Nell’esperimento in questione un soggetto è portato in una stanza insieme ad altre persone, degli attori già precedentemente istruiti su come comportarsi. Asch mostra un’immagine con tre linee numerate e chiede ad ogni persona nella stanza di identificare la linea più lunga. Gli attori hanno risposto per primi scegliendo appositamente la linea sbagliata, facendo quindi un errore palese. I risultati hanno mostrato che il 32% dei soggetti ha dato risposte ovviamente sbagliate dimostrando come le persone tendano a conformarsi al gruppo nonostante il loro giudizio sia differente.
L’esperimento mostrato da Asch è sempre del tutto attuale.
Oggi succede molto spesso (a chi non è mai capitato?) di farsi sopraffare dalla maggioranza, dalle opinioni comuni, da criteri ritenuti corretti e che vorrebbero cucirci addosso come se fossero nostri.
Dare sempre il massimo oltre il limite delle proprie possibilità, bruciare i tempi, le tappe, diventare qualcuno da ammirare perseguendo degli ideali che nemmeno ci appartengono.
Impeccabile, eccezionale, irreprensibile. Essere in possesso di questa triade è la chiave di svolta per essere ammirabili, irraggiungibili.
Ma quanto costa a livello personale mantenere un’immagine sempre “socialmente rispettabile”?

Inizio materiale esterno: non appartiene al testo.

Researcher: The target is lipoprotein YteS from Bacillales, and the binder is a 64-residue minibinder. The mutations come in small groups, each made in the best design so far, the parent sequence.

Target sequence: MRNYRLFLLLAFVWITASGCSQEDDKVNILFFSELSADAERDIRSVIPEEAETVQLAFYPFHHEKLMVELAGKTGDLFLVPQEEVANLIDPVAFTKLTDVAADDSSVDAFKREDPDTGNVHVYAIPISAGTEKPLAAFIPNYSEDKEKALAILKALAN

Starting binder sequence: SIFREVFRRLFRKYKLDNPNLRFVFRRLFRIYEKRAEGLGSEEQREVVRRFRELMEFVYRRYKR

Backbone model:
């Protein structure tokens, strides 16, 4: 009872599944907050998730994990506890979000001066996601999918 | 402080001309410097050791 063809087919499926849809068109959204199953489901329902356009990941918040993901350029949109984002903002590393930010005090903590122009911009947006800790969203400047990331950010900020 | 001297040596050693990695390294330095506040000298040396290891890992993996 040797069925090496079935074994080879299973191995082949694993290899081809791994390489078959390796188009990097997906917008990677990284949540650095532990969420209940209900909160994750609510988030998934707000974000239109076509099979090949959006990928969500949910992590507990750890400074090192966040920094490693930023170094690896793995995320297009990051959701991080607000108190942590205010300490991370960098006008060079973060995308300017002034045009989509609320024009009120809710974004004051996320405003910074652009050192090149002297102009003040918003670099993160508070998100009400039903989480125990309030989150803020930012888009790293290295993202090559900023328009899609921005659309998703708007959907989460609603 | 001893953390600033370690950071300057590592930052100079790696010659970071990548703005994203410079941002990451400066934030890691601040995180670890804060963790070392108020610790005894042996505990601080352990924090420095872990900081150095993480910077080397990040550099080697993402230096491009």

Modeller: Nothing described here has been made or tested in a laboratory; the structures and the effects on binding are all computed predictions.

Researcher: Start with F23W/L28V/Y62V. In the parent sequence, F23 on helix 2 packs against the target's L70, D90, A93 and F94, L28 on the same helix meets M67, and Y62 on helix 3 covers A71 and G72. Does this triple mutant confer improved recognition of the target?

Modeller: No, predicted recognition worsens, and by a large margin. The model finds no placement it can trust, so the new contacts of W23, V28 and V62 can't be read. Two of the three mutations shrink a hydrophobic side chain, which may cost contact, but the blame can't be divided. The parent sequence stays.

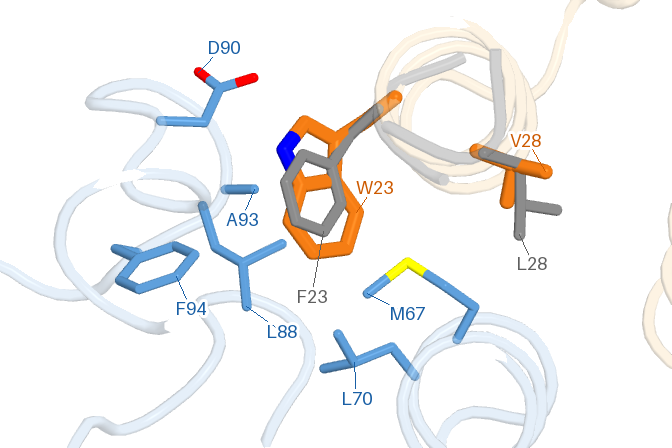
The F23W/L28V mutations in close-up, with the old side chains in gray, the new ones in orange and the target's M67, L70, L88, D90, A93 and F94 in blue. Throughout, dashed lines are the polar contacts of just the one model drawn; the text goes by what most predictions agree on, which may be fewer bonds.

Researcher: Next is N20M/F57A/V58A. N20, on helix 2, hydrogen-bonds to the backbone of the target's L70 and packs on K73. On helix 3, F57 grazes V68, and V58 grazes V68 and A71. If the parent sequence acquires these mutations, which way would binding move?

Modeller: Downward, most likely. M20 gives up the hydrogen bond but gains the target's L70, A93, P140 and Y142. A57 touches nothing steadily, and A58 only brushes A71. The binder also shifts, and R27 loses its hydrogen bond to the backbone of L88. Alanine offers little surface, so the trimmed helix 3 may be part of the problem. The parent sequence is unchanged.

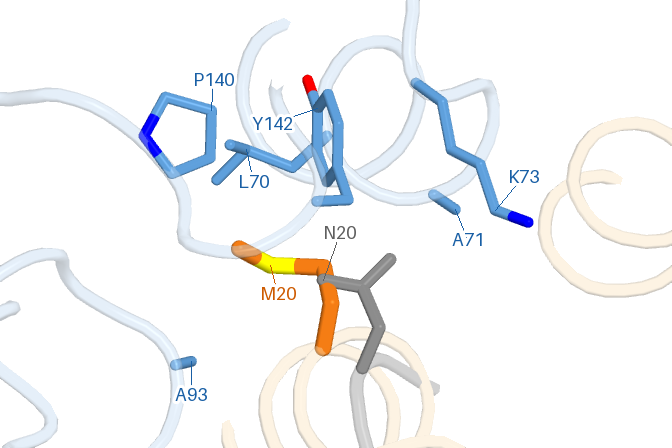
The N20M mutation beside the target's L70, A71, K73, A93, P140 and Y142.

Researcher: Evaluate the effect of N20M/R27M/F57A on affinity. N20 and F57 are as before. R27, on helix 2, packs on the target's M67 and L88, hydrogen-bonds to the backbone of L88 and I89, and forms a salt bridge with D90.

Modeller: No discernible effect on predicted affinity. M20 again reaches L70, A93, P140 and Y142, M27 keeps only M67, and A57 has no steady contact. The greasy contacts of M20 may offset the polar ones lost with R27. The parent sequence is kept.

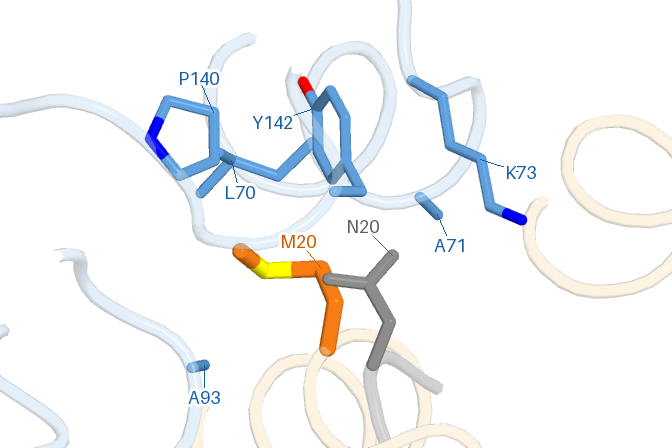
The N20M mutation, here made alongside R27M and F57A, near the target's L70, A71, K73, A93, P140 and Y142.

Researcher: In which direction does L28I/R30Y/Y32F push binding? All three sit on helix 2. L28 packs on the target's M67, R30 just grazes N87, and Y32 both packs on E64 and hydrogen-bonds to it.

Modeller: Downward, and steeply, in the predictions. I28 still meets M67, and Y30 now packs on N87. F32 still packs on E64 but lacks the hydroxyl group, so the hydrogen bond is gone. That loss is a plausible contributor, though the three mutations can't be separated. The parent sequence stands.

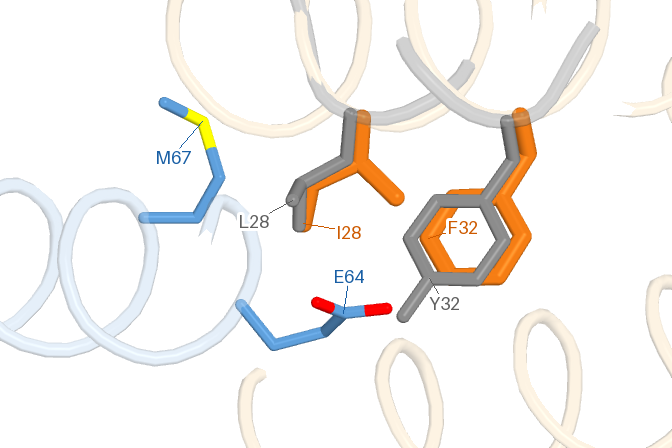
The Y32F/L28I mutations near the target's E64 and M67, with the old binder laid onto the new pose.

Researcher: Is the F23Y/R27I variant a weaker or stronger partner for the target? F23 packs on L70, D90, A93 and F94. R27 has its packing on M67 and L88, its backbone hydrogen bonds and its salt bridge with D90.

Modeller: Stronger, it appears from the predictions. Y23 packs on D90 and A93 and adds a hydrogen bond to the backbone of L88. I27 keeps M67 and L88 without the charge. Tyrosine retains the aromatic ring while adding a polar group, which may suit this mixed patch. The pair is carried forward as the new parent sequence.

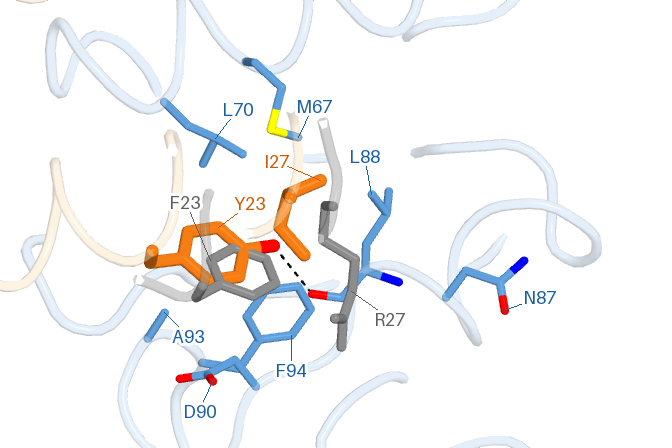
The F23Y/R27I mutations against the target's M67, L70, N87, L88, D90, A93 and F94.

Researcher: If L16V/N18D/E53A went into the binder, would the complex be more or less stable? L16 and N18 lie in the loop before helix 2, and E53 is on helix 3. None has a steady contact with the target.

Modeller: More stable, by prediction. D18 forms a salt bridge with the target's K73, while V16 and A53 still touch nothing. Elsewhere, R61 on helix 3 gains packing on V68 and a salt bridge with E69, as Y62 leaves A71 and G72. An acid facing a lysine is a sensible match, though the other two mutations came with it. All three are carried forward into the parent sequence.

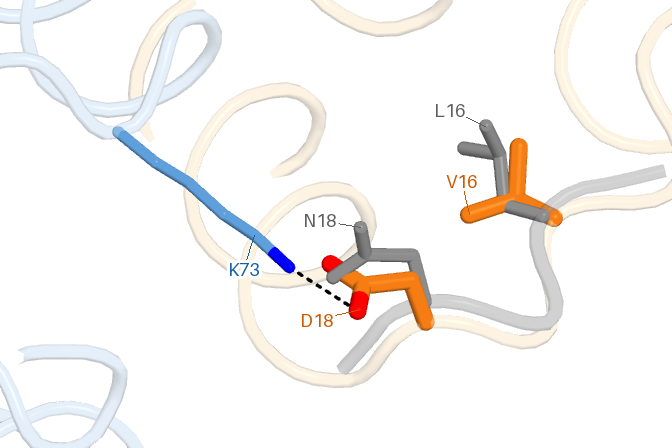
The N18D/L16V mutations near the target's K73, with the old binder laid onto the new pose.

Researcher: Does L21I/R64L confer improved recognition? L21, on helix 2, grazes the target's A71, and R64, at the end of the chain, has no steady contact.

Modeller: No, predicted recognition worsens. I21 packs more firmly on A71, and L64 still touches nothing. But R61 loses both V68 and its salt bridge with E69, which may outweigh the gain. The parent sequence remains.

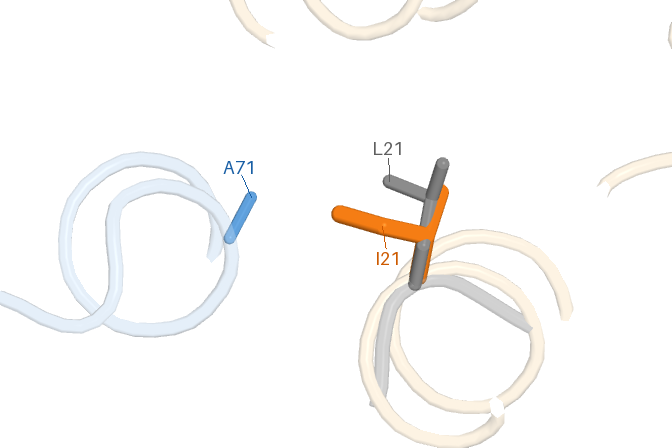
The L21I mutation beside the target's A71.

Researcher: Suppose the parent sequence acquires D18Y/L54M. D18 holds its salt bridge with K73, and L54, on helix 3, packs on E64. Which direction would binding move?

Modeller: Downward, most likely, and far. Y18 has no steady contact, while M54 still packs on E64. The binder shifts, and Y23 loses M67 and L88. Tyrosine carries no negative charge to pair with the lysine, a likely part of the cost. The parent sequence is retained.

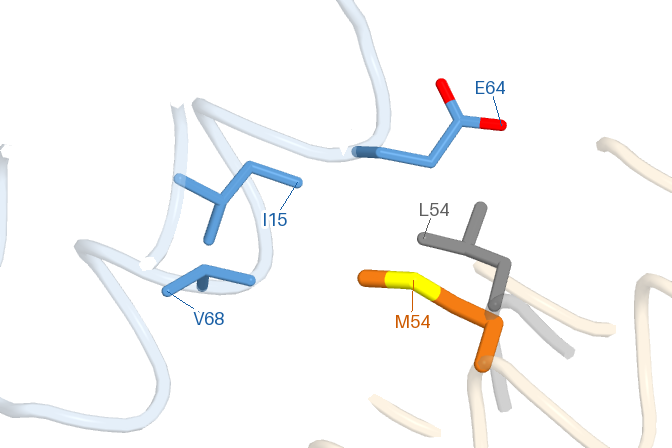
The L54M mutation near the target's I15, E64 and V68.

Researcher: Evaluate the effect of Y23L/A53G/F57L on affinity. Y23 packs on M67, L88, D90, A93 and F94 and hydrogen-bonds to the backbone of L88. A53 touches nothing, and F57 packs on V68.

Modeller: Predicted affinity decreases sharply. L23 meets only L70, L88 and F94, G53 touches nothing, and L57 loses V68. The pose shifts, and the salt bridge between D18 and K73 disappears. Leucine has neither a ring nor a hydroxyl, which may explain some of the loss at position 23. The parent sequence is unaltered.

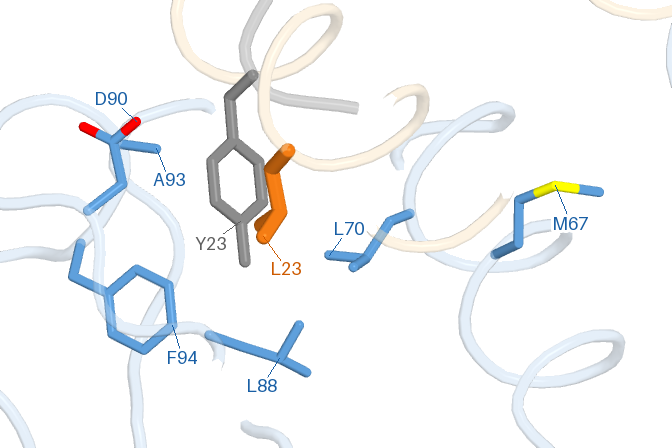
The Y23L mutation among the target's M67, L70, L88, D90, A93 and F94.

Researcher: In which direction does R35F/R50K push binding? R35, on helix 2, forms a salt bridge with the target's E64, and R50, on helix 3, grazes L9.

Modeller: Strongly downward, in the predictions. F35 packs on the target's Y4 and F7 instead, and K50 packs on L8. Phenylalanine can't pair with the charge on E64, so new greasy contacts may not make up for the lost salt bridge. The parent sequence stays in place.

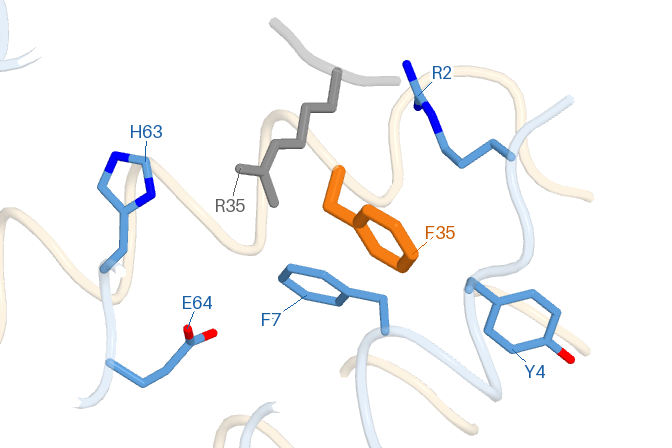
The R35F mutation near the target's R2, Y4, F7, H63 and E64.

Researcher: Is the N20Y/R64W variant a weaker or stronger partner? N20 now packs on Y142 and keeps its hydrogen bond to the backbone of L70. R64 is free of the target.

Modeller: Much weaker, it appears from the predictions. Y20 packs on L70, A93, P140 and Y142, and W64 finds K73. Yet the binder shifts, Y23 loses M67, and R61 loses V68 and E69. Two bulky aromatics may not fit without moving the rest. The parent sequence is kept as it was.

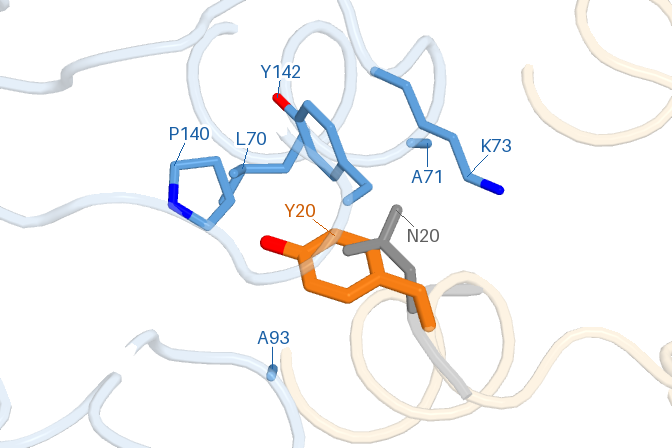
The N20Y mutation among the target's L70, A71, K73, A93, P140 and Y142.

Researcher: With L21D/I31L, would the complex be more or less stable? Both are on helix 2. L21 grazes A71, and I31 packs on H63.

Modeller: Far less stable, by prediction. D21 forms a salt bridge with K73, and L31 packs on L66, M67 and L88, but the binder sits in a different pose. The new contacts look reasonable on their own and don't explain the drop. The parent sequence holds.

Non rispettare se stessi e i propri tempi porterà inevitabilmente ad una lenta e profonda insoddisfazione per la sensazione di non sentirsi abbastanza, ad una perdita della propria autostima e identità per compiacere quella voluta da altri. Adattarsi alle abitudini di un gruppo di certo non migliorerà la propria condizione sociale, anzi, si rischierà di annullare totalmente se stessi, spersonalizzandosi del tutto.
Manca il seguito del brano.